5 Things For Angelenos To Be Thankful For In Our Sex Lives
Your sex life might be on point this Thanksgiving, or you might be experiencing a dry spell the likes of which the Sahara desert itself has never seen. We can't know that.
What we can and do know, however, is that we all have some things to be thankful about when it comes to sex here in L.A. Here are five of them:
1. Adult toy stores to suit all your needs
We're lucky enough to have some straight legit adult toy stores scattered throughout this city. To wit: The Pleasure Chest in West Hollywood, which also offers up great classes like "Suck It, Lick It, Love It" and "Gay Sex for Men" in addition to their wide and varied toy selection. Freddy and Eddy is located in Marina del Rey, and run by a happy married couple. And of course, the Hustler store is on Hollywood Blvd., offering up a massive collection of porn and Hustler paraphernalia.
2. Porn is downright acceptable
So, we just passed Measure B requiring condoms to be worn in porn, and that sucks. But in general, L.A. is very porn friendly. Everyone knows someone who knows someone who works in the adult industry, and for the most part we have open hearts and minds about the fact that it's shot (for now) in our own backyard.
3. Planned Parenthood thrives
Planned Parenthood has 19 locations throughout the city, such that your sexual health needs can always be tended to. Unlike other parts of the country, we're not at risk for having it shut down by health-hating crazy people, nor do we have to drive three hours to get to the nearest clinic.

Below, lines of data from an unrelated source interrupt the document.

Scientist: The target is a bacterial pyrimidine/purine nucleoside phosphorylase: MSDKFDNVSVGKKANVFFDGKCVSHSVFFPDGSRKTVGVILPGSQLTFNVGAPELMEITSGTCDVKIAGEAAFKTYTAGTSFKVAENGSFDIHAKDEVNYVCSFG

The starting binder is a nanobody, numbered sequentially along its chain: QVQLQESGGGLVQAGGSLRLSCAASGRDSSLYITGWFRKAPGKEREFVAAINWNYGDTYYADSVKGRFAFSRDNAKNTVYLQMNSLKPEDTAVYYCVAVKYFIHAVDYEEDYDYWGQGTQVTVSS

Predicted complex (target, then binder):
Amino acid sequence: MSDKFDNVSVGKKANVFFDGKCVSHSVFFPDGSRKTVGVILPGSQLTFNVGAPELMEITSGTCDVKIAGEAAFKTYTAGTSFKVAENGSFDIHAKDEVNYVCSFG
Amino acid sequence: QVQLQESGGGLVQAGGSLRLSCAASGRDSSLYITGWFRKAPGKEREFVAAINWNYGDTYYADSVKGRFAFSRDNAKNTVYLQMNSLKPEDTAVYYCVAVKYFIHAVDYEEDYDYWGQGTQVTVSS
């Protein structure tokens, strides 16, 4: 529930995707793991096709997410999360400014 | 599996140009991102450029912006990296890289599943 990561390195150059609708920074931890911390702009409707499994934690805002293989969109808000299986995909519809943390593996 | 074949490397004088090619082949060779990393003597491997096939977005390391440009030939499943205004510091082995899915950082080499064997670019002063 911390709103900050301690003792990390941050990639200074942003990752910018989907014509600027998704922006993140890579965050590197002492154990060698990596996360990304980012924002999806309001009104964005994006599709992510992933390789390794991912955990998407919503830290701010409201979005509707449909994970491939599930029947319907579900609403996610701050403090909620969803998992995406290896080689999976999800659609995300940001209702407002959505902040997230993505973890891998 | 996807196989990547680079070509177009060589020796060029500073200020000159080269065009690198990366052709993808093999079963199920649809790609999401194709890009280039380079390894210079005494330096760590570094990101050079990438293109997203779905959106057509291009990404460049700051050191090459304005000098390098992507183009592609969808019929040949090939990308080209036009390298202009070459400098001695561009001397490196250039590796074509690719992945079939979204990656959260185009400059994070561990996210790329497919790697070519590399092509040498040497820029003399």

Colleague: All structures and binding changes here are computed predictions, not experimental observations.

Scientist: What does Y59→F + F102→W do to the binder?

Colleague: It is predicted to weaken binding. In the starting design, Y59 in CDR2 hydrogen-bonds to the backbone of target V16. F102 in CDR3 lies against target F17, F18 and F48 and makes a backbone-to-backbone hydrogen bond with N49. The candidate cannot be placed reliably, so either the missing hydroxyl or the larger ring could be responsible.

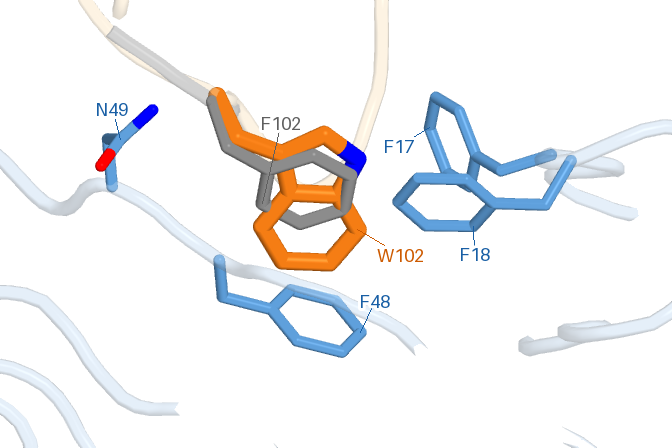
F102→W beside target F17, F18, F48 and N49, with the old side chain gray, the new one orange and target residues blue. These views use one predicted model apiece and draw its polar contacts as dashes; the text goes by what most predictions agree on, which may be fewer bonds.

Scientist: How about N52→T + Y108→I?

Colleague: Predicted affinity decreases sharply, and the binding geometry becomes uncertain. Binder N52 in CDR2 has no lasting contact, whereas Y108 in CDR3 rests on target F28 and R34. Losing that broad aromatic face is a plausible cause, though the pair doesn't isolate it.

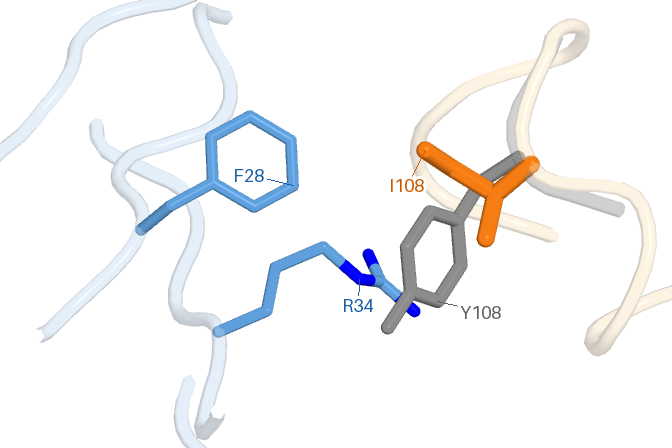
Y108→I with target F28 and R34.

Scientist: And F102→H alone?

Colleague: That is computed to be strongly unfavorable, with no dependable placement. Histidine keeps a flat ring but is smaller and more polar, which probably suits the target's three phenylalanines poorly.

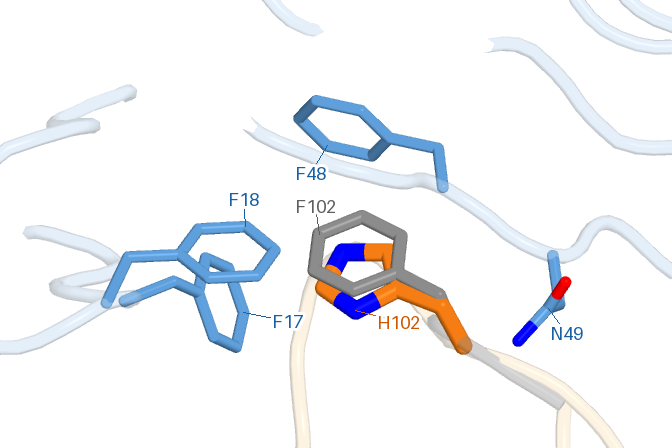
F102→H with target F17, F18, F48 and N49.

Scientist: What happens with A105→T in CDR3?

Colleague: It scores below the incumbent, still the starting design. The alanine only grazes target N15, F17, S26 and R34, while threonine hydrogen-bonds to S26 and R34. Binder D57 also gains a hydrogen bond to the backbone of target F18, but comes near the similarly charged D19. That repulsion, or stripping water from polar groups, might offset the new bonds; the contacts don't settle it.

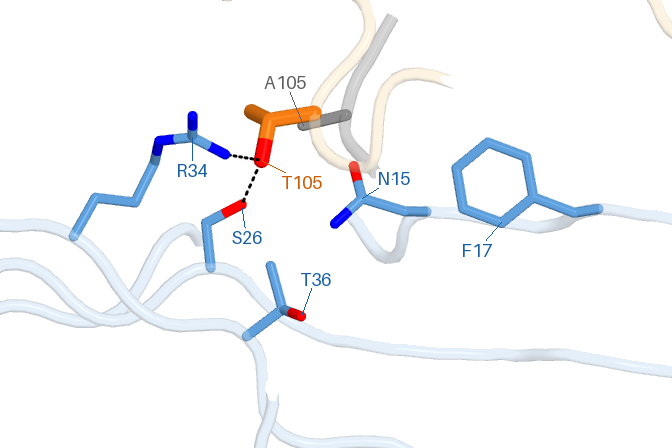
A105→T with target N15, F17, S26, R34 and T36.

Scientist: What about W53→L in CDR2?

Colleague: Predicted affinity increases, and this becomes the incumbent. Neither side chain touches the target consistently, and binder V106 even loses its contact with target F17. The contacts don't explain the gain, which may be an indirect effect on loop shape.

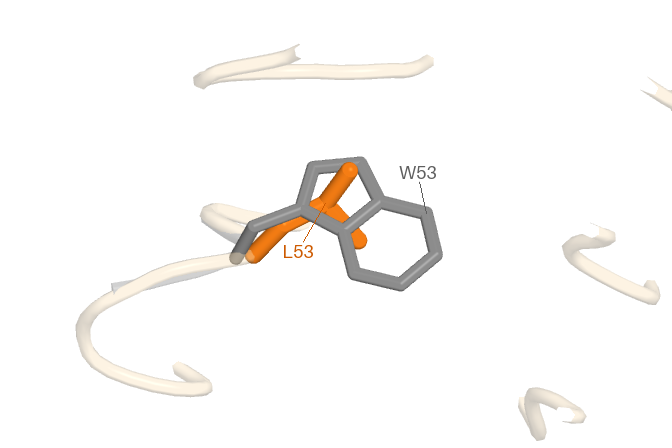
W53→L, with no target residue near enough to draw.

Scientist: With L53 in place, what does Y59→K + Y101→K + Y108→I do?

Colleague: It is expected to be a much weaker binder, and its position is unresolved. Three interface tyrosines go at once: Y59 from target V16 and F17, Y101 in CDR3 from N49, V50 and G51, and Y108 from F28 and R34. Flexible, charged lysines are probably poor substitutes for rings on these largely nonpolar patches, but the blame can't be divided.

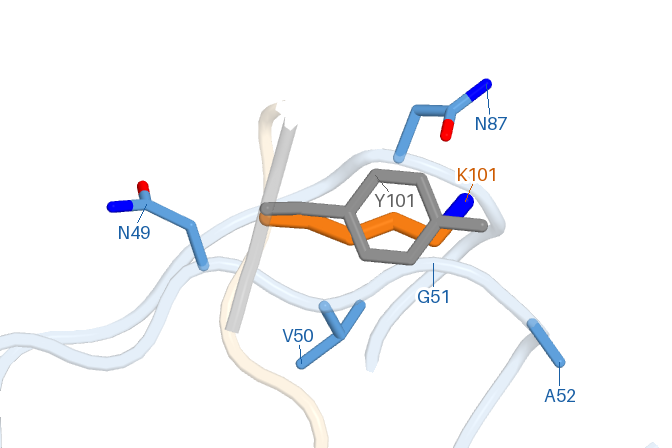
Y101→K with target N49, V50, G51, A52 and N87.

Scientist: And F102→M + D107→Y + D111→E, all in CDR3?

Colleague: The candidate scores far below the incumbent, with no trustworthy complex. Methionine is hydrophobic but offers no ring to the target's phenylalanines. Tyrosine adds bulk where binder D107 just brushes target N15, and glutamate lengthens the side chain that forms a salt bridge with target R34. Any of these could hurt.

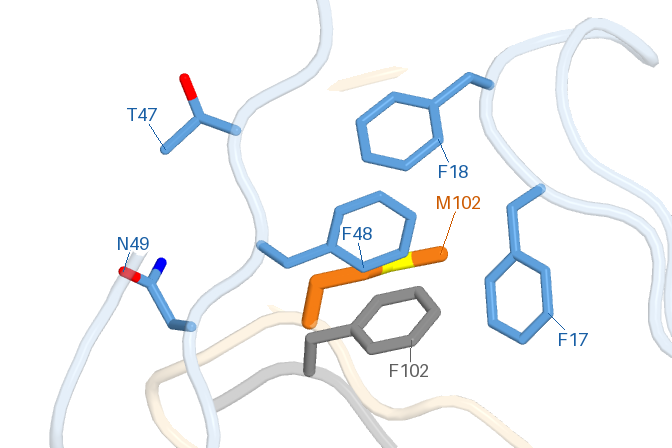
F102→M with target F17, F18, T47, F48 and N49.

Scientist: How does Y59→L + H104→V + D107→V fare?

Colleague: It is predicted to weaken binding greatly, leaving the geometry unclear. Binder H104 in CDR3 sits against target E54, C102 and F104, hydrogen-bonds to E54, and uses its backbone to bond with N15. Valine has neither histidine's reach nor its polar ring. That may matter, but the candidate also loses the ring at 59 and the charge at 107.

In fact, here's a list of all their health centers.
4. Erotic readings happen all the time
Do you really think that other cities have as many readings of erotic literature as we do here? WELL THINK AGAIN. They don't. Meanwhile, we have Anna David's True Tales of Love and Lust, The Pleasure Chest does regular erotic readings, and once upon a time Upright Citizens Brigade ran "Worst Laid Plans" (bring it back!).
5. A strip club for everyone
Whether you want to see tattooed burlesque-type dancers get weird onstage at Jumbo's Clown Room or straight up naked porn star types at Spearmint Rhino, there is a strip club in the city to suit everyone's taste. And comfort level. And relationship status. We're an equal opportunity town for peelers and the customers who love them.